Борьба с национализмом — этими двумя словами можно определить его религиозно-общественную деятельность. Но, кажется, он сам не понимал всего значения этой борьбы или, по крайней мере, не умел сказать о нем как следует — тут косноязычие, немота его пророческая.
Он верно предчувствовал, что от преодоления русского национализма зависят судьбы России.
Страшный вопрос. Конечно, быть Востоком Ксеркса, отрекшись от Христа, не лучше, а может быть, и хуже, чем совсем не быть. Но мы теперь начинаем понимать нечто еще более страшное, а именно, что вопрос о национализме, о нечестивом утверждении своего народа как абсолюта, как Бога есть вопрос не только о том, быть или не быть России, но и о том, быть или не быть всей Европе, всему человечеству.
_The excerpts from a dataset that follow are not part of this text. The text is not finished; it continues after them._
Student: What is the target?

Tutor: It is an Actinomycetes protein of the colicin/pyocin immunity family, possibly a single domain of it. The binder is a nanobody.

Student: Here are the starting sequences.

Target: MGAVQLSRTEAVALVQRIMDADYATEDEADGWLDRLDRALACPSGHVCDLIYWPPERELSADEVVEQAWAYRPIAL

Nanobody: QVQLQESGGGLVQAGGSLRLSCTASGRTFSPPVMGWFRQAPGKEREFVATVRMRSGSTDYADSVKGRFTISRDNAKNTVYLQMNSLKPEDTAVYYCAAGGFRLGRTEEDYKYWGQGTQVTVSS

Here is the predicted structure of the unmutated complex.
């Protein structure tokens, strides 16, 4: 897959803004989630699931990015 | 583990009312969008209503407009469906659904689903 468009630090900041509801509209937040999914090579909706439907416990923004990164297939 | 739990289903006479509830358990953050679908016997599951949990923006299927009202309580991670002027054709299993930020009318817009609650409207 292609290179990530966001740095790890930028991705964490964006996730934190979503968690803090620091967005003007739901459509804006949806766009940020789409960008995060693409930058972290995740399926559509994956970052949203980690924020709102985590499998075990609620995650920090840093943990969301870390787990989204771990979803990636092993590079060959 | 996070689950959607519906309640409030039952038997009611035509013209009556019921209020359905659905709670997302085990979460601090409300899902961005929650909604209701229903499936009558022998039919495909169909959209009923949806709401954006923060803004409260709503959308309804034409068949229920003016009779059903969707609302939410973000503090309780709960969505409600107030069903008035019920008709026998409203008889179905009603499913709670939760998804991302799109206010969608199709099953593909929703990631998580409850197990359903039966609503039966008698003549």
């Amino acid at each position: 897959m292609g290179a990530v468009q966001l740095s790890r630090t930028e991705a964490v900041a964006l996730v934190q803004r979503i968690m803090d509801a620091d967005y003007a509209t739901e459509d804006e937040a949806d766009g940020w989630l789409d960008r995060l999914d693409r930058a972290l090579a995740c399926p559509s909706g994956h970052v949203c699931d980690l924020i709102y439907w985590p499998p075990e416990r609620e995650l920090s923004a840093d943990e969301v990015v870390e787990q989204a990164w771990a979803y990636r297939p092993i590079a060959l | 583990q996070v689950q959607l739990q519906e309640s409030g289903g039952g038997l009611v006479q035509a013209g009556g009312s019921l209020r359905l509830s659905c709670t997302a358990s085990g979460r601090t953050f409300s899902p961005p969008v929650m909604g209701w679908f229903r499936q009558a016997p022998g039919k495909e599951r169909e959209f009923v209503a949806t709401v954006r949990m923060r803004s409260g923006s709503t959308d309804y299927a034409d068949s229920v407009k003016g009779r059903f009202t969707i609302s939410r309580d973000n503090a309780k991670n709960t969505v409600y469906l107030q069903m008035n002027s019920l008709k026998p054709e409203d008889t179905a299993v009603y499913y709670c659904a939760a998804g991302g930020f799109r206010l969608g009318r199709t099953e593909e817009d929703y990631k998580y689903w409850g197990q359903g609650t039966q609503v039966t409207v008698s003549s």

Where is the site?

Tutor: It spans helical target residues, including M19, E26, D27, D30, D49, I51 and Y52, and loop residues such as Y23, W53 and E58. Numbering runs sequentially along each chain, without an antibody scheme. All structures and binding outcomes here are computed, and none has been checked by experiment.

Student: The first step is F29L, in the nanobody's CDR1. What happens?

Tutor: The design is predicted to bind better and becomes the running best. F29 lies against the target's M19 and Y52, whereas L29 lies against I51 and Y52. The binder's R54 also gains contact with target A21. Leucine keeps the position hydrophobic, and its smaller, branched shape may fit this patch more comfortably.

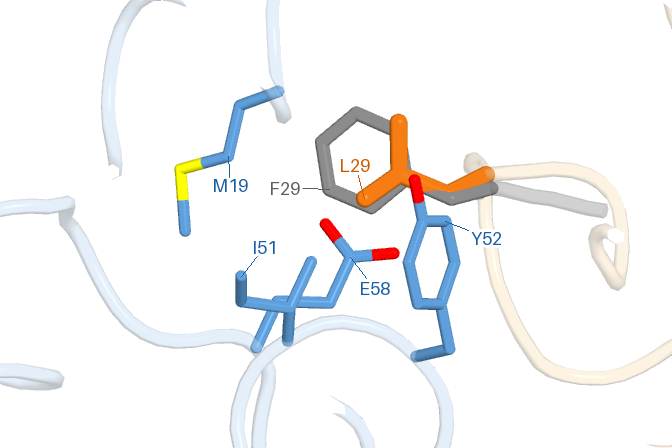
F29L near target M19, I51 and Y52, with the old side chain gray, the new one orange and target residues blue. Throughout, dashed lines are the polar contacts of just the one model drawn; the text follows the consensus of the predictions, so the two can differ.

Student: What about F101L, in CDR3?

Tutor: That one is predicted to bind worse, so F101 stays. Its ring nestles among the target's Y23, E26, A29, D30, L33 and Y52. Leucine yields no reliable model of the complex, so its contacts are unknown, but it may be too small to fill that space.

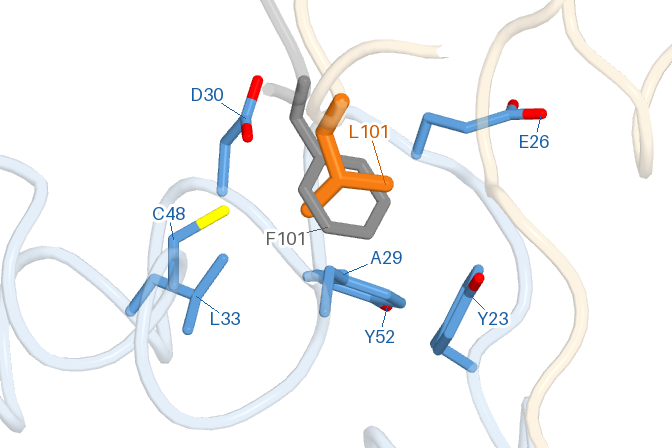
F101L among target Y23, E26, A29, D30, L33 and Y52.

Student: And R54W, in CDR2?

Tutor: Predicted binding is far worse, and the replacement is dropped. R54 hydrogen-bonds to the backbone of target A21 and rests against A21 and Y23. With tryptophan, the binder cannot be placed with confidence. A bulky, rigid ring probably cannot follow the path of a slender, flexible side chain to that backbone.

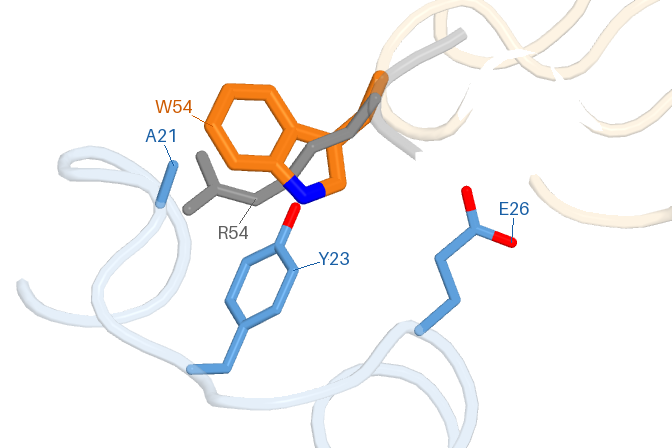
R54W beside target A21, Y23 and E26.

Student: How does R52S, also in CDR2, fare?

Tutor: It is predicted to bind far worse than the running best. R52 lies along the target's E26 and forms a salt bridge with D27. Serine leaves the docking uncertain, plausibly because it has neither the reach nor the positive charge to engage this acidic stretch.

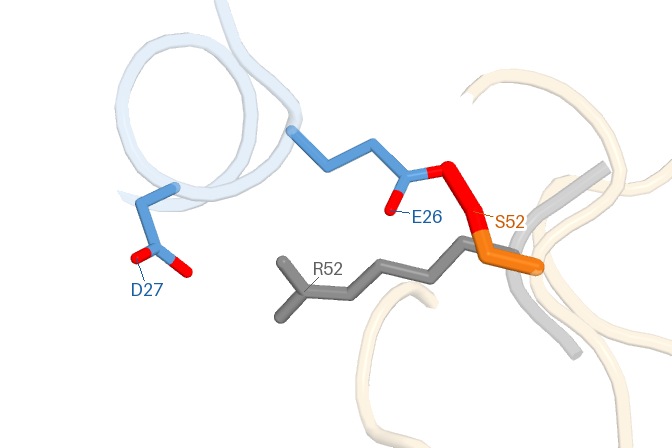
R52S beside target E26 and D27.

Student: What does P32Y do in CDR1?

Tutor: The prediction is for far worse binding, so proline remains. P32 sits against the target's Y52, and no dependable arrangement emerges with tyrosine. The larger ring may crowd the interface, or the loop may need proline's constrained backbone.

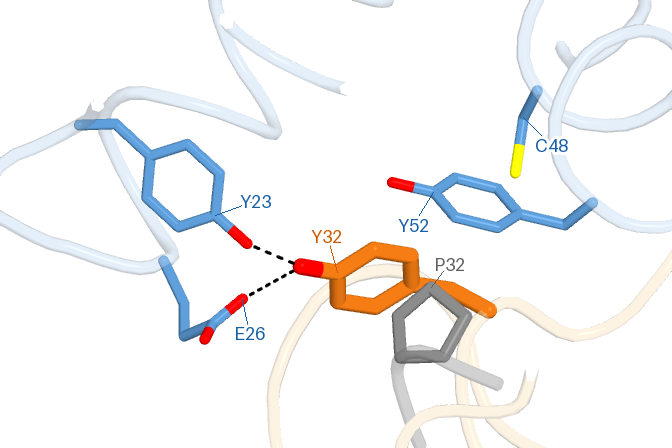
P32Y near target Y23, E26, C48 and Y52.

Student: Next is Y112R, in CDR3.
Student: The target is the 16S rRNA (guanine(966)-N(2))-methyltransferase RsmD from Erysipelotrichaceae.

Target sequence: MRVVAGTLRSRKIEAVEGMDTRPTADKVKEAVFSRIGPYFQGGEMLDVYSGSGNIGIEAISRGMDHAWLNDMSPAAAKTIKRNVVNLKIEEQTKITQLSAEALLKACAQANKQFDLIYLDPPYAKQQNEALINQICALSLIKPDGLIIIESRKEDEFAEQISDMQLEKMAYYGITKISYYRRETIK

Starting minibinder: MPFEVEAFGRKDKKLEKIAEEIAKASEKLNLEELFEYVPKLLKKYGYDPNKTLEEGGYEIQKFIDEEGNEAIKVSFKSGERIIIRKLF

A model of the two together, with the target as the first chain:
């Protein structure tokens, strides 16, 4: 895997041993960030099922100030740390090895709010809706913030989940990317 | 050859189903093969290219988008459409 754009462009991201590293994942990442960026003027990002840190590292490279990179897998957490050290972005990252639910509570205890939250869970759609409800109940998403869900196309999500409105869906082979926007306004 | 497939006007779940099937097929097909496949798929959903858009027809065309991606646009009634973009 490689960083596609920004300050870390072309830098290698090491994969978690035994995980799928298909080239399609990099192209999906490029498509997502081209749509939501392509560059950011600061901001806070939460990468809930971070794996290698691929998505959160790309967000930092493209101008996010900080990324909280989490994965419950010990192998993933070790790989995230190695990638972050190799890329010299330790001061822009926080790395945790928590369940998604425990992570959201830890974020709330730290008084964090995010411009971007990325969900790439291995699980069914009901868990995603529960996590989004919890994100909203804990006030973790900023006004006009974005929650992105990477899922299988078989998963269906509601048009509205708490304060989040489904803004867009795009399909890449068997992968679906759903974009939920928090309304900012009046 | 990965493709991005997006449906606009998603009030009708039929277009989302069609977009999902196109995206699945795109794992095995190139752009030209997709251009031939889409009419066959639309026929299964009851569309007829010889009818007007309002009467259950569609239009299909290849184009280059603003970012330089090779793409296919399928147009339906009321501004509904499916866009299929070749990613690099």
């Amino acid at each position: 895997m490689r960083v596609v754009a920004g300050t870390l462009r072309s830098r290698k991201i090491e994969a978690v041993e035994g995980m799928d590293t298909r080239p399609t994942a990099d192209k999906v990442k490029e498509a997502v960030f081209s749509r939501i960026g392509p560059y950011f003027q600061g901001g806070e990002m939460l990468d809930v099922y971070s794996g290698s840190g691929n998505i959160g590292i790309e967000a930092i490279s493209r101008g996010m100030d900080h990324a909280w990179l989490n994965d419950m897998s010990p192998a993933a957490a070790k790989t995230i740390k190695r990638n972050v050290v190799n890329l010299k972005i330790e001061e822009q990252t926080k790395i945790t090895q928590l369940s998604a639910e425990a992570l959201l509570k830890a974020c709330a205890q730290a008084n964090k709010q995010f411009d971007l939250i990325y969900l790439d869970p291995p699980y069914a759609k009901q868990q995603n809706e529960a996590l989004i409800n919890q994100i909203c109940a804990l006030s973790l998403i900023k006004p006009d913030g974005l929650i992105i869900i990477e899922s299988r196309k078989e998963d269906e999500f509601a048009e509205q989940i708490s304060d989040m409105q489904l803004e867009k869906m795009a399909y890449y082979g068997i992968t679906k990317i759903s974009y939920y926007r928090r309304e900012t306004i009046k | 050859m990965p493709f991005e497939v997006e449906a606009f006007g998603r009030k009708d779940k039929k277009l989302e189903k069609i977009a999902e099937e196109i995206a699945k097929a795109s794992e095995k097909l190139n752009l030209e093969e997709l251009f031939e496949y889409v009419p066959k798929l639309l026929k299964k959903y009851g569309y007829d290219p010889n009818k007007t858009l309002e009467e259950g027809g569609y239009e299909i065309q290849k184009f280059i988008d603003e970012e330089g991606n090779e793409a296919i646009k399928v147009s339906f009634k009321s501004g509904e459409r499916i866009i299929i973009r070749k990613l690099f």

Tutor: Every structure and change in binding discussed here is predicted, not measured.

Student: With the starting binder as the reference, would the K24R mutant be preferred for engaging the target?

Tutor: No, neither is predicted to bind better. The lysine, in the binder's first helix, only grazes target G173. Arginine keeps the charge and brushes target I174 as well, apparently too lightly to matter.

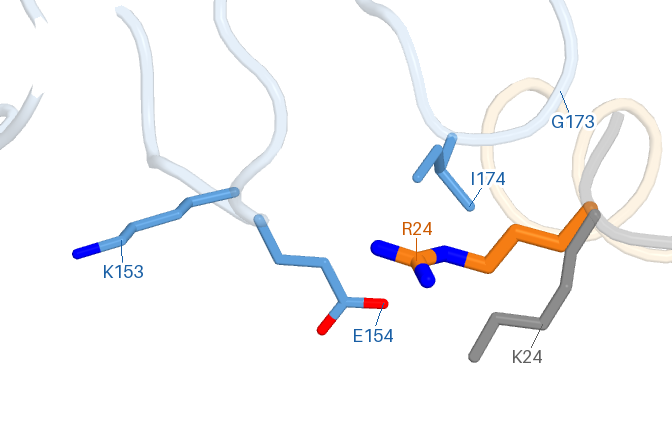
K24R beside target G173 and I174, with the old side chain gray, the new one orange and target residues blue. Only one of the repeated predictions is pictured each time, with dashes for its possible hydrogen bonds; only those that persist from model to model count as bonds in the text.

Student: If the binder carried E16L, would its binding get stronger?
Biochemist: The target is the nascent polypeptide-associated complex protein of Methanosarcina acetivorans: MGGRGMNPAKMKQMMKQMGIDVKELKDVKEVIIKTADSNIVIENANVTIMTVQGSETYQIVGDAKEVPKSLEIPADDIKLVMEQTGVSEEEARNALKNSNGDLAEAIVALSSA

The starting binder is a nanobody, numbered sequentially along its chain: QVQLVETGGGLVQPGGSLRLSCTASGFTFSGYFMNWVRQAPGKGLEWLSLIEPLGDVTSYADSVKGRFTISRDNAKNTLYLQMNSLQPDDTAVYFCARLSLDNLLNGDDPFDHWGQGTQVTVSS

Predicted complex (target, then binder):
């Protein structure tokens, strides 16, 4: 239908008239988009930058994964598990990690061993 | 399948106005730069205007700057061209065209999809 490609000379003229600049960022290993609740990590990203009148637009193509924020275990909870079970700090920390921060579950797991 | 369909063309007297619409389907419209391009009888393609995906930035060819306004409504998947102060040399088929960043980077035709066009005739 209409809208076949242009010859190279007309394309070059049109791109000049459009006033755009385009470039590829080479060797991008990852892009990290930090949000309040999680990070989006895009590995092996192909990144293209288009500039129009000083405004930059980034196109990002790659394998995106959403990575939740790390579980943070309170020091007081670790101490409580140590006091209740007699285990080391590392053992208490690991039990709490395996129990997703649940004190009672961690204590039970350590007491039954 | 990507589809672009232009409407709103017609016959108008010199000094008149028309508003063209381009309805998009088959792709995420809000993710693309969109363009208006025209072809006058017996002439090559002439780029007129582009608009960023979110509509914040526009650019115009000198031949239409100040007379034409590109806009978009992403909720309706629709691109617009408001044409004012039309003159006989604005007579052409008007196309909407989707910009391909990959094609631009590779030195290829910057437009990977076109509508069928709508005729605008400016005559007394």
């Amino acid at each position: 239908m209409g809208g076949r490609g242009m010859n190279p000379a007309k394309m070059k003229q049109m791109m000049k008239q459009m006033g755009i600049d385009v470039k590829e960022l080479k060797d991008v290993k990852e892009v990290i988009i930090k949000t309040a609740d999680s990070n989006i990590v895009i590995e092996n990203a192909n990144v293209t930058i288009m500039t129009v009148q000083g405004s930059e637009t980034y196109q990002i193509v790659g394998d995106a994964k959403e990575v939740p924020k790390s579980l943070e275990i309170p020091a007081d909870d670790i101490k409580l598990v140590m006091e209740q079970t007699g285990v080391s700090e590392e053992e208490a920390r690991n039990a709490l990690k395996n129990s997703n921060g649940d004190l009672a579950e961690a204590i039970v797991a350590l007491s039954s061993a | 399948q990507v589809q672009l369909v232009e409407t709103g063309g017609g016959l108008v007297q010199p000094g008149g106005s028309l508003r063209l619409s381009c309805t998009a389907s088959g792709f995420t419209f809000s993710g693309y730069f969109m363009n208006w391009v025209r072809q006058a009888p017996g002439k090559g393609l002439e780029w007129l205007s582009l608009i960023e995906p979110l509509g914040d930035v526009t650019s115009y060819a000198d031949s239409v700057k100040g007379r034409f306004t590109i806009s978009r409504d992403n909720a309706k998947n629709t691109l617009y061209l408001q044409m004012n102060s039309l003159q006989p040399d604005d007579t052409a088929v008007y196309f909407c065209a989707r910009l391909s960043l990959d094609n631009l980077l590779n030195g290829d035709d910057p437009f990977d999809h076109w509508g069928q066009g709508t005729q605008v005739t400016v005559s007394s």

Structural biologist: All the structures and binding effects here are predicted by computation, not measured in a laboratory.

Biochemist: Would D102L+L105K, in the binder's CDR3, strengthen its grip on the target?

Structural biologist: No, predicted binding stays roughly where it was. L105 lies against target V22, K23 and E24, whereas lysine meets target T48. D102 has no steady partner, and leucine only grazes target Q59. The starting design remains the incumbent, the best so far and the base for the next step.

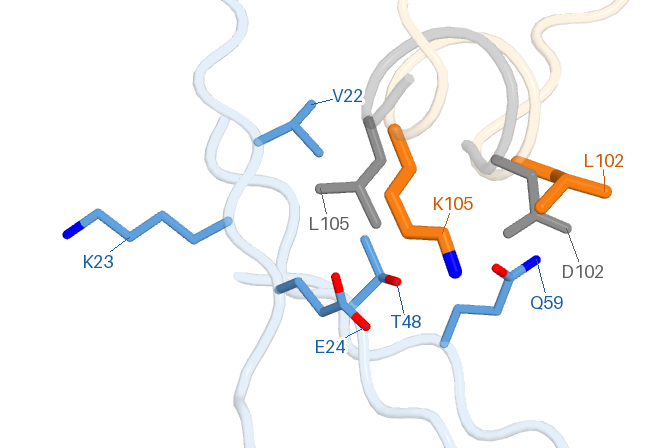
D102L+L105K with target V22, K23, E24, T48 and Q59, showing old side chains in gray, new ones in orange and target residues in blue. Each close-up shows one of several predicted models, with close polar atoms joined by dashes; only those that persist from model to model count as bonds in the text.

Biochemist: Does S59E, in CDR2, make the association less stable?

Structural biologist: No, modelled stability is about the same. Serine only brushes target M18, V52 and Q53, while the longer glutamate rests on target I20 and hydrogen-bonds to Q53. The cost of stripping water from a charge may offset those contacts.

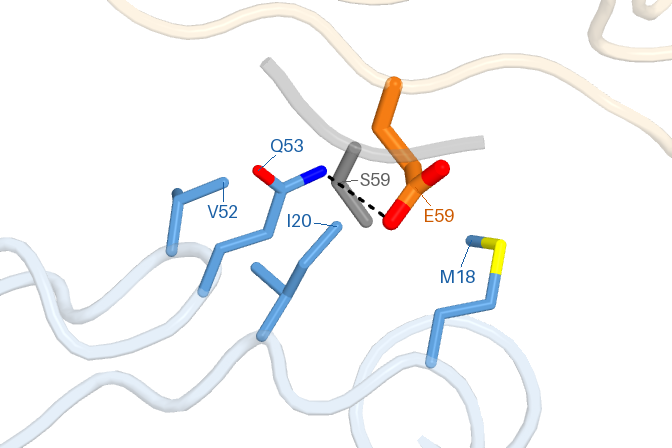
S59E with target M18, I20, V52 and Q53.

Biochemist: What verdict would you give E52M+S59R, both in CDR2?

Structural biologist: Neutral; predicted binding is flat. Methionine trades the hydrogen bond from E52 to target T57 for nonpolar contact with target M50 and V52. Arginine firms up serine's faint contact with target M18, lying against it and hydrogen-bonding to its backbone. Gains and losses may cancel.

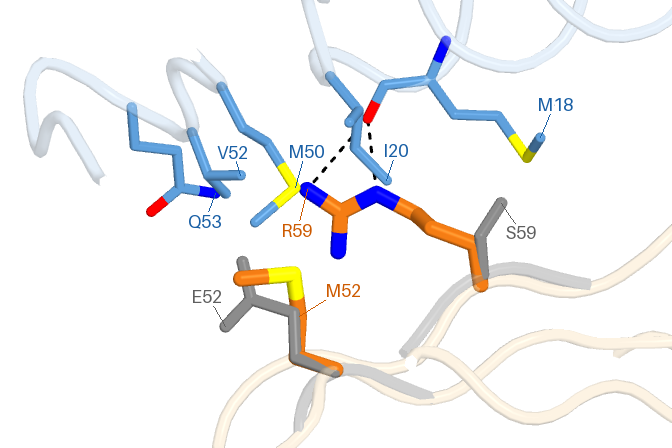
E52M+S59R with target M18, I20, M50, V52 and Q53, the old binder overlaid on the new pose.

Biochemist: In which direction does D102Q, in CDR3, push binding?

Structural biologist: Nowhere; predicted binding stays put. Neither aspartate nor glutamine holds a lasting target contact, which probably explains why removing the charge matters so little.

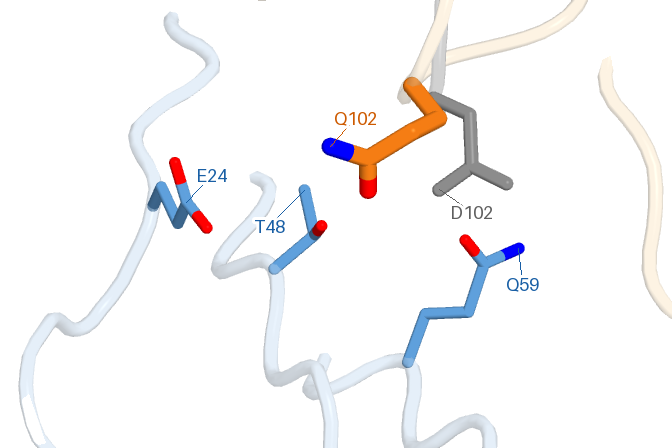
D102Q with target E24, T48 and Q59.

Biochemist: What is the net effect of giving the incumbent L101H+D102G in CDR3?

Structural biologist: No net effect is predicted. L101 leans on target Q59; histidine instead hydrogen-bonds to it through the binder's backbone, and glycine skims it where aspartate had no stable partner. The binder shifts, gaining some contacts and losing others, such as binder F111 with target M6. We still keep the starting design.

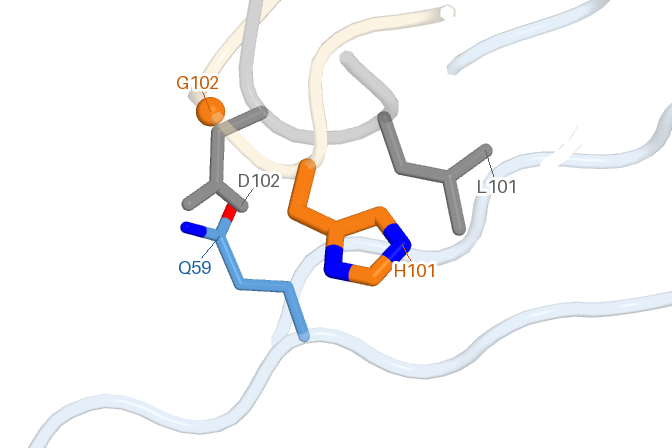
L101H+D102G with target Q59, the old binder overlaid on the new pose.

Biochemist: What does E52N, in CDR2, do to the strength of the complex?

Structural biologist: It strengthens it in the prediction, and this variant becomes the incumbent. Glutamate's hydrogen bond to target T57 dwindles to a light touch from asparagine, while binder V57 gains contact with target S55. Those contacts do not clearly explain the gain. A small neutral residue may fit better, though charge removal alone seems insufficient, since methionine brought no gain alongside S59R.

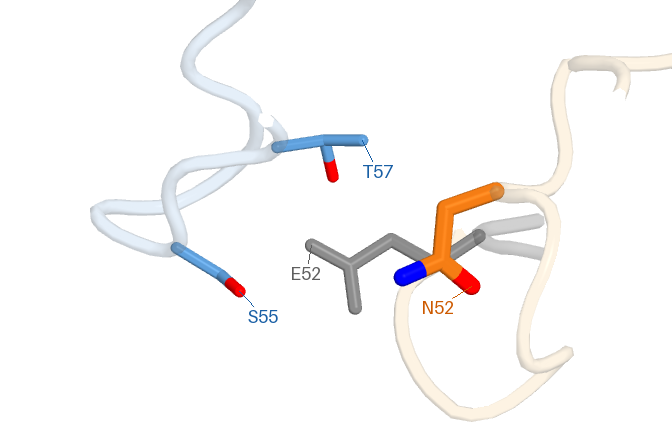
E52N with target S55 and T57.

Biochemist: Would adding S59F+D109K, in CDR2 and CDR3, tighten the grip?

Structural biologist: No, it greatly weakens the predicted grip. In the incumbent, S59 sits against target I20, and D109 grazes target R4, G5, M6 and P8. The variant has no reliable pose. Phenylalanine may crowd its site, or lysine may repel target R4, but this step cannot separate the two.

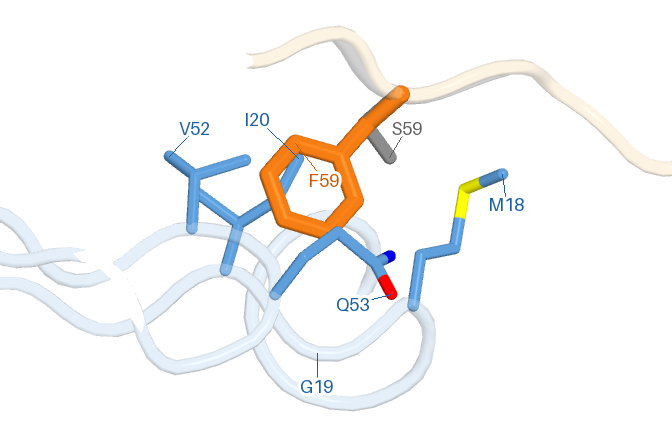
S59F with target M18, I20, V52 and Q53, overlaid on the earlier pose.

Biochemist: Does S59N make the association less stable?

Нынешняя война именно так ставит вопрос.
Это война небывалая, единственная во всемирной истории. Все прежние войны по сравнению с этою кажутся частными, условными, относительными, как бы даже вовсе не войнами. Это, в сущности, первая война, — мы не смеем сказать: и последняя, но во всяком случае первая безусловная, всеобщая, окончательная или бесконечная — абсолютная.
Абсолютная война — плод абсолютного национализма. Мы утешаемся тем, что абсолютный национализм — свойство наших врагов, а не наше. Пусть наш национализм меньший, условный, относительный. Но нельзя победить большего меньшим, абсолютного относительным. Можно победить ложный абсолют национализма, только противопоставив ему абсолют истинный, т. е. ограничив идею нации какой-либо другою идеею высшею. Какая же идея выше нации?
До войны мы сказали бы с легкостью: идея человечества. Теперь мы этого не скажем или, по крайней мере, скажем не с прежней легкостью.
Только теперь, на страшном опыте войны, мы узнали, какая кровавая тяжесть в идее нации. Можно сказать, что эта идея наливается всей кровью, льющейся на полях, сражений, а идея человечества той же кровью обескровлена. Можно сказать, что ни одна из идей так сейчас не поругана, не растоптана, не задавлена, не убита, как идея человечества; что сейчас идея нации самая живая, огненная, нужная и понятная всем, а идея человечества — самая отвлеченная, холодная, мертвая, никому не нужная и не понятная. Миллионы людей умирают за идею национальную, за отечество, а за идею всемирную, за человечество — кто умирает сейчас? И если даже такие люди есть, то мы о них говорим: «Чудаки, безумцы, мечтатели!»